其他几个大老爷们和唐梨则是五音不全地认命干嚎了半天。
下午5点整, 钟一宁抬起瘦削手腕看了一眼时间,卡着点放人走,“行了行了, 都出去吧!唱得鬼哭狼嚎似的,比驴叫都难听。”
小杨闻言可怜巴巴地瘪了瘪嘴, “我……招聘的时候也没说还得会唱歌啊。”
带头磕的人就是他, 他还委屈上了?
钟一宁眉毛竖起,“你还敢顶嘴了是吧?最近是不是带你们训练地少了?!”
“没有没有!领导说的是, 我们这就回家好好练习!”唐梨赶紧上前捂着小杨的嘴带他出了办公室门。
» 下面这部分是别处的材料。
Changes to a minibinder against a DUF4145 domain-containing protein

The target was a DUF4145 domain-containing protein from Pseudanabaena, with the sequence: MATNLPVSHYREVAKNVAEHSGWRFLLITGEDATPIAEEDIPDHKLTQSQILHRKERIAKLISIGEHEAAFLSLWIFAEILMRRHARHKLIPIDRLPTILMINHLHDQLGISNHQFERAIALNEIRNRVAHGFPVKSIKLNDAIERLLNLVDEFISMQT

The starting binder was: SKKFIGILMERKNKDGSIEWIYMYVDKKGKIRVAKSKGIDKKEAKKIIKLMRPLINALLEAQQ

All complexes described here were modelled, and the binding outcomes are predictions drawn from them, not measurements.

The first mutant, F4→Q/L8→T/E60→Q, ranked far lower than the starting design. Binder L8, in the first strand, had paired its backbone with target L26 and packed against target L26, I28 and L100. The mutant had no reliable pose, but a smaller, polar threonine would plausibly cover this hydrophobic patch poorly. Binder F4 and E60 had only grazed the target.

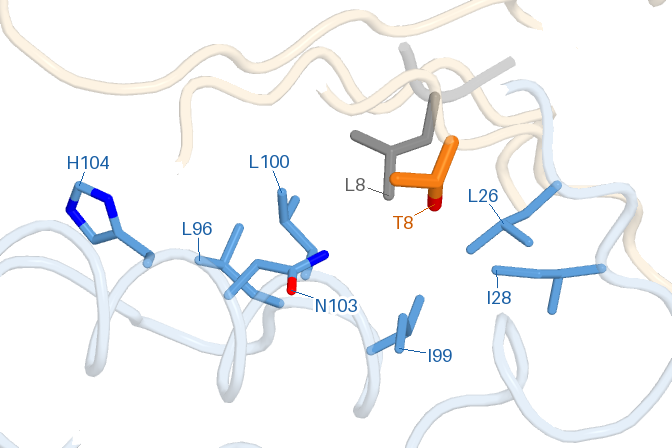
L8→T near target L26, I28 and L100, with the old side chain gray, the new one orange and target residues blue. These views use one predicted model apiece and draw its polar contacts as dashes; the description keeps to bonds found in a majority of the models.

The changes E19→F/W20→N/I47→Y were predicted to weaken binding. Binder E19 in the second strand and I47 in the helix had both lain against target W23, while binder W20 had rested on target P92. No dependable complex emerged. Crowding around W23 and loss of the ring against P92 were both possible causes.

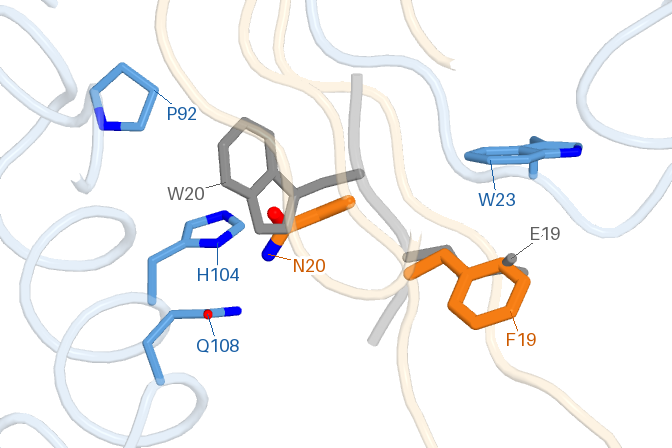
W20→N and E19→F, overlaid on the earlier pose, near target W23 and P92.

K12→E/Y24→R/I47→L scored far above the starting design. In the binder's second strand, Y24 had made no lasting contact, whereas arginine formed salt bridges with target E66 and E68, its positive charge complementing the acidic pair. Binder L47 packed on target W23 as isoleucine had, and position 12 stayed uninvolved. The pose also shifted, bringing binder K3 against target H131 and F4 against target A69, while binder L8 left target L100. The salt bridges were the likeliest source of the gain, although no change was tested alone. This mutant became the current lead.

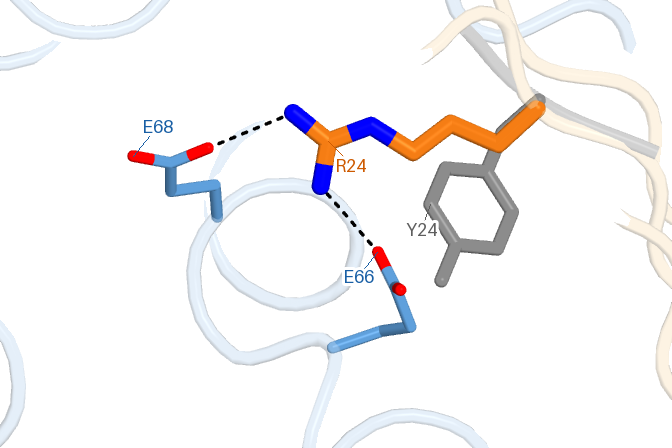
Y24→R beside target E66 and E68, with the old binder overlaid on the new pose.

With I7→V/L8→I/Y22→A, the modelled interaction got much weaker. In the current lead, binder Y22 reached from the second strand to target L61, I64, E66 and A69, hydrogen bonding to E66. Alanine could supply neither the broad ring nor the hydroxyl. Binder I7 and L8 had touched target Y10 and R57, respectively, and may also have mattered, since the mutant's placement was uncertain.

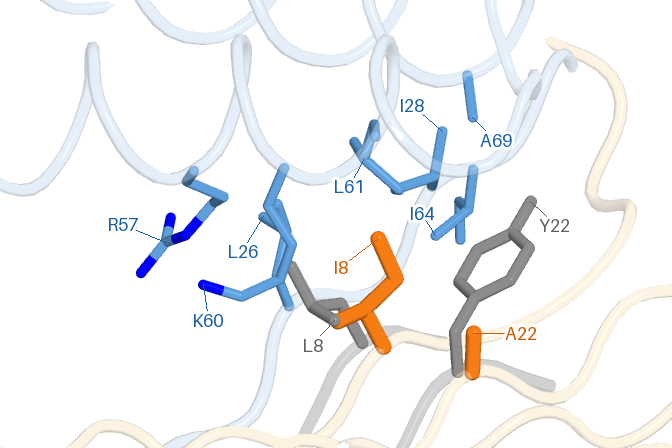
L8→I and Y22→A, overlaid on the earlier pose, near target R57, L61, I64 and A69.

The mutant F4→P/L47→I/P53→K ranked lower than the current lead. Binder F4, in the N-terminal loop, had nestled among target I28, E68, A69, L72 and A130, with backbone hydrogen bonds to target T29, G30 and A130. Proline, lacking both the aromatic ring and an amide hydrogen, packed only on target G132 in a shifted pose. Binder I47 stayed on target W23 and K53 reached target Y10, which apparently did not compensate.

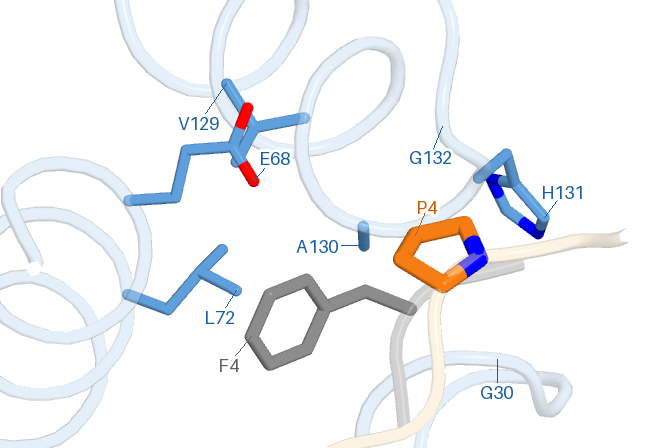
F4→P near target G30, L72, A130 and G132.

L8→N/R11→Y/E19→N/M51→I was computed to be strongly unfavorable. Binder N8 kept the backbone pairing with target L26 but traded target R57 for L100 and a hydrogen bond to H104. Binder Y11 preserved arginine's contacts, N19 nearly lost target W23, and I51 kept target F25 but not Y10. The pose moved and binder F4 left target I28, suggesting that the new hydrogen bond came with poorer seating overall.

她岁数最小,这些男alpha都把她当成老妹儿照顾,一时之间也没人反驳她,都跟着他俩垂头丧气地出去了。
钟一宁揉了揉被摧残了一下午的耳朵,起身对着镜子照了照自己,特地整理了一下有些凌乱的马尾,一双杏眼的眼角朝上翘起, 眉梢带喜,一看就是满面春风的模样。
该去看看老婆有没有好好等她下班了。
这些臭alpha哪有她家的脏脏包可爱, 我们大女人就是要每天啃两口大胸肌才有动力回家。
钟一宁关了屋里的灯, 正要离开办公室, 突然从门口闪出来一张女alpha揶揄的脸。
“钟队,又去楼上接您爱人下班啊?”唐梨笑眯眯地跟她开玩笑。
这几天她早就习惯这么大大咧咧地跟钟一宁开玩笑了,并且她熟知钟一宁面冷心热,也不会跟她生气。
果然, 钟一宁只是作势挥了挥拳头,“来了才多久?玩笑都开到我头上了?”
钟一宁手上的钥匙串叮当作响。
唐梨狗腿地跟上她的脚步,对她嘿嘿一笑,“咱们马上就开年会, 然后就要放年假回家了,对了,您家是哪的呀?过年会不会回家。”